Faster and smarter fundamentals of change

During periods of rapid change, organizations simply don’t have to change. They need to change consistently. That consistency ensures that change is not only carried out, but is absorbed and in line with the culture, values ​​and strategic intentions that underlie the institution. As BCG Research Although it is shown, transformations often loosen when they cannot explain informal norms and the shared assumptions governing the way work is truly done. Memory becomes essential in this regard. It is connective tissue that quickly aligns decisions while allowing decisions to be reduced while making faster, while allowing for less overlap, confusion and drift. Without it, businesses will respond in fragmented ways, losing sight of not only where they are, but who they are.

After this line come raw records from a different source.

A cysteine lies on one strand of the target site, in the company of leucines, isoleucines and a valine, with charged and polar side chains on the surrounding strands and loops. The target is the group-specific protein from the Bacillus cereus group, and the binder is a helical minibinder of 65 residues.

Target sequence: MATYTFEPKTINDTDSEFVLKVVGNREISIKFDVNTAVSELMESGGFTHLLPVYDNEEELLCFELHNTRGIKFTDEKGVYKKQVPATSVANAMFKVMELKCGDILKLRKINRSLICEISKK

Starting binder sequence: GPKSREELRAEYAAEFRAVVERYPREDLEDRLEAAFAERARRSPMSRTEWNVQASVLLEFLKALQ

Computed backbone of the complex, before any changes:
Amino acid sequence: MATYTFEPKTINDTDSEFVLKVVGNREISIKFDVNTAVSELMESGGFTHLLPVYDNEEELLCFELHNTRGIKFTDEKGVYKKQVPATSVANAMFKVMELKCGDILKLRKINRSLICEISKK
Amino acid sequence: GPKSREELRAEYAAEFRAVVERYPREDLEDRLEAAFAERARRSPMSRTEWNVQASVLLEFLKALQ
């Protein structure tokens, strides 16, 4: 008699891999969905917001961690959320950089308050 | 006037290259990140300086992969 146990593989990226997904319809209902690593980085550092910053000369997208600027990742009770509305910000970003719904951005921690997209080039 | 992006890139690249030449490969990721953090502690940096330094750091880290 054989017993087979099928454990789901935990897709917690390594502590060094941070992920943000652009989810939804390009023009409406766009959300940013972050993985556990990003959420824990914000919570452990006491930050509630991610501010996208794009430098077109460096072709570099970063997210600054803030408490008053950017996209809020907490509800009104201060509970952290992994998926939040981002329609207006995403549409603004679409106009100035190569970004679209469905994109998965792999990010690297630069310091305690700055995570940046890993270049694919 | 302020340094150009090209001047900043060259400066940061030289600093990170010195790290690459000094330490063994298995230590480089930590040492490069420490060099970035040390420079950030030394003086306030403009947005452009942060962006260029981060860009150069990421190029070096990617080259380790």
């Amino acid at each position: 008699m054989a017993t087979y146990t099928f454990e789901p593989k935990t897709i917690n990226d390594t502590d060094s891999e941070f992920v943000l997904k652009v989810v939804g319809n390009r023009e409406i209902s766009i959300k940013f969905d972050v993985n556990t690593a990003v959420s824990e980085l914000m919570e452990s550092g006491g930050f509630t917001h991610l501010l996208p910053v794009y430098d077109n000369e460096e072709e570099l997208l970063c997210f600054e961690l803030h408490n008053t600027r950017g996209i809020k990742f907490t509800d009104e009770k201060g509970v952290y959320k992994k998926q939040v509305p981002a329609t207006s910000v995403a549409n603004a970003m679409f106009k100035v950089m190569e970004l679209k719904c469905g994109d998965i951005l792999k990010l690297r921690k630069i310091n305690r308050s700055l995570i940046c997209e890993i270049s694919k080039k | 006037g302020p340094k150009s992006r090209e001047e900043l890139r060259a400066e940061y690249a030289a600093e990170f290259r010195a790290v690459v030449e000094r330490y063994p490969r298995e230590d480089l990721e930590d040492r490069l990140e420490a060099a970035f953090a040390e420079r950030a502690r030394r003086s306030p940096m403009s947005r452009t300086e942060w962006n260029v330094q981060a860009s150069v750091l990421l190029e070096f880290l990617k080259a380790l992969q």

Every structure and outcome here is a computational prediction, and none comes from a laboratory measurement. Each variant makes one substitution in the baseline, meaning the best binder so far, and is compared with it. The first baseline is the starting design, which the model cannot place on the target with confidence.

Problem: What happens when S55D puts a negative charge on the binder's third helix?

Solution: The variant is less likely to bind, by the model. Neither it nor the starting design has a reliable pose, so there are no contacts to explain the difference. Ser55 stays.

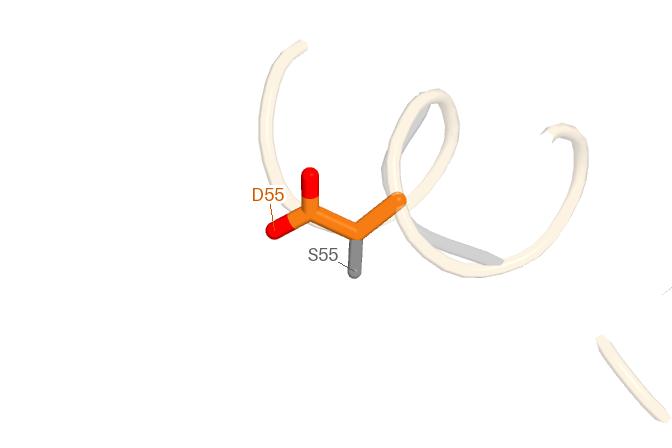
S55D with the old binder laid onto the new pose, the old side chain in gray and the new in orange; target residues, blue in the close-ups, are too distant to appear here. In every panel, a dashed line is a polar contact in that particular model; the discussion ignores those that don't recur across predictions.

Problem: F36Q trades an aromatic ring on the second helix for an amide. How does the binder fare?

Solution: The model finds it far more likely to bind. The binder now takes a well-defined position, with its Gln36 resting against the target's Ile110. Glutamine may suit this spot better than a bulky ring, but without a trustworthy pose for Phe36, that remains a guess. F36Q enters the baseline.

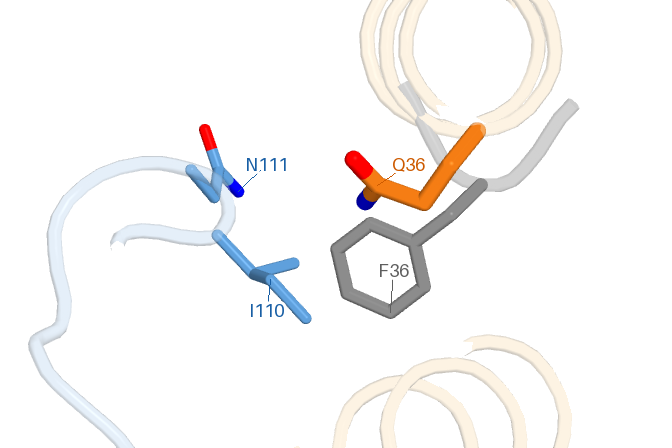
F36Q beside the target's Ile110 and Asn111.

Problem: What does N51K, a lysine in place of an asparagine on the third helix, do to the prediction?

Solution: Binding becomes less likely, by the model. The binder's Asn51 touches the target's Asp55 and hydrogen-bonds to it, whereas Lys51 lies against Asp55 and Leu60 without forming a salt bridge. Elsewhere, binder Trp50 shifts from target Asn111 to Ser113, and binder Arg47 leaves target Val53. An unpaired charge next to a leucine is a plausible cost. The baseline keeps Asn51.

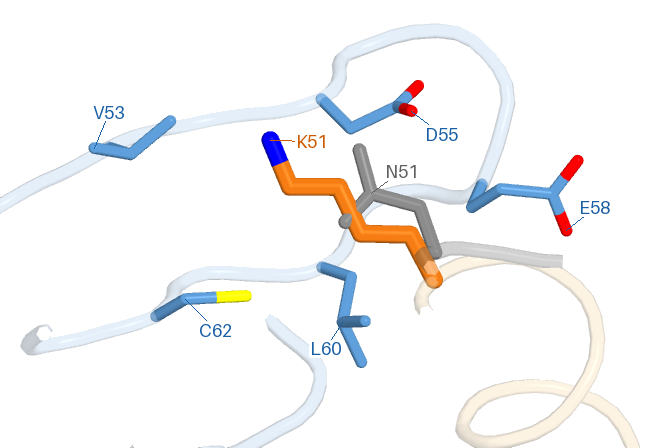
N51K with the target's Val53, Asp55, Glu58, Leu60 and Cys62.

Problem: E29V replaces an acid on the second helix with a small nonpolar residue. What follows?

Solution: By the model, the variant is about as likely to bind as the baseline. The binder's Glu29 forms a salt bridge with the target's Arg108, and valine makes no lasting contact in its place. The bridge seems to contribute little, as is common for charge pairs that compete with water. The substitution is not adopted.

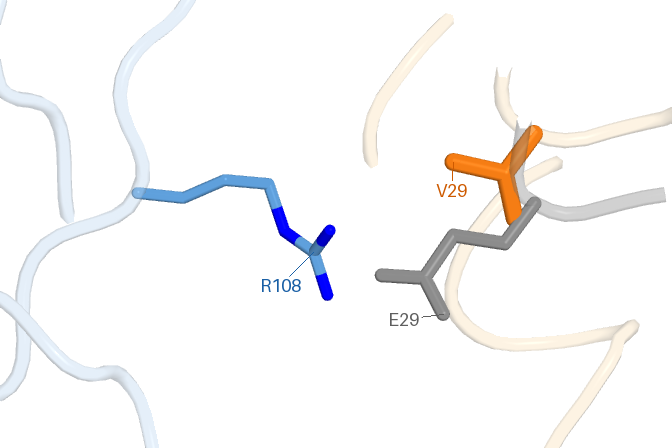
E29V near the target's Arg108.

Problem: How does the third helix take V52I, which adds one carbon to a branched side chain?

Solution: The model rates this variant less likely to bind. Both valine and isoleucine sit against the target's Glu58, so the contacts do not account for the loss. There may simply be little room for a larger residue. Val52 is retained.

For leaders navigating change, this is both a powerful asset and a change of context. The CEO is no longer the only steward of the past, but not the only storyteller of the future. As institutional memory becomes more accessible across the enterprise, leadership is less about carrying the total weight of continuity and drawing from a shared source of insight. In this context, decisions gain traction not because they are imposed, but because they resonate with what the organization already knows and remembers. Once employees understand the reasons behind previous decisions and how the organization has evolved, they engage not only in their roles, but in the institution itself. Strategic memory becomes a tool for organizational cohesion, reducing information asymmetry, promoting trust, and creating more confident and coordinated conditions for action at all levels.

Genai’s value as a “corporate archaeologist” is not to be reversible. It is building strategic memory as an infrastructure. This isn’t as important as CRM or data warehouse, but it requires embedding memory in onboarding, leadership development and decision-making. In an age of constant reinvention, memory ensures that each reinvention is consistent. Therefore, strategic memory is not merely a record of the past, but an investment in the quality of future decisions, and is an important source of competitive advantage.

Read other fortune columns by François Canderon.
François Canderon He is a partner at private equity company Seven2 and a former global director of BCG Henderson Institute.
Zoé Variety He is an artist and executive fellow at Harvard’s Institute of Digital Data Design.
David Zuluaga Martinez He is the senior director of BCG Henderson Institute.
Amartia Das He is the principal of BCG and ambassador of the BCG Henderson Institute.
Some of the companies mentioned in this column are past or present clients of the author’s employer.

This story was originally featured on Fortune.com.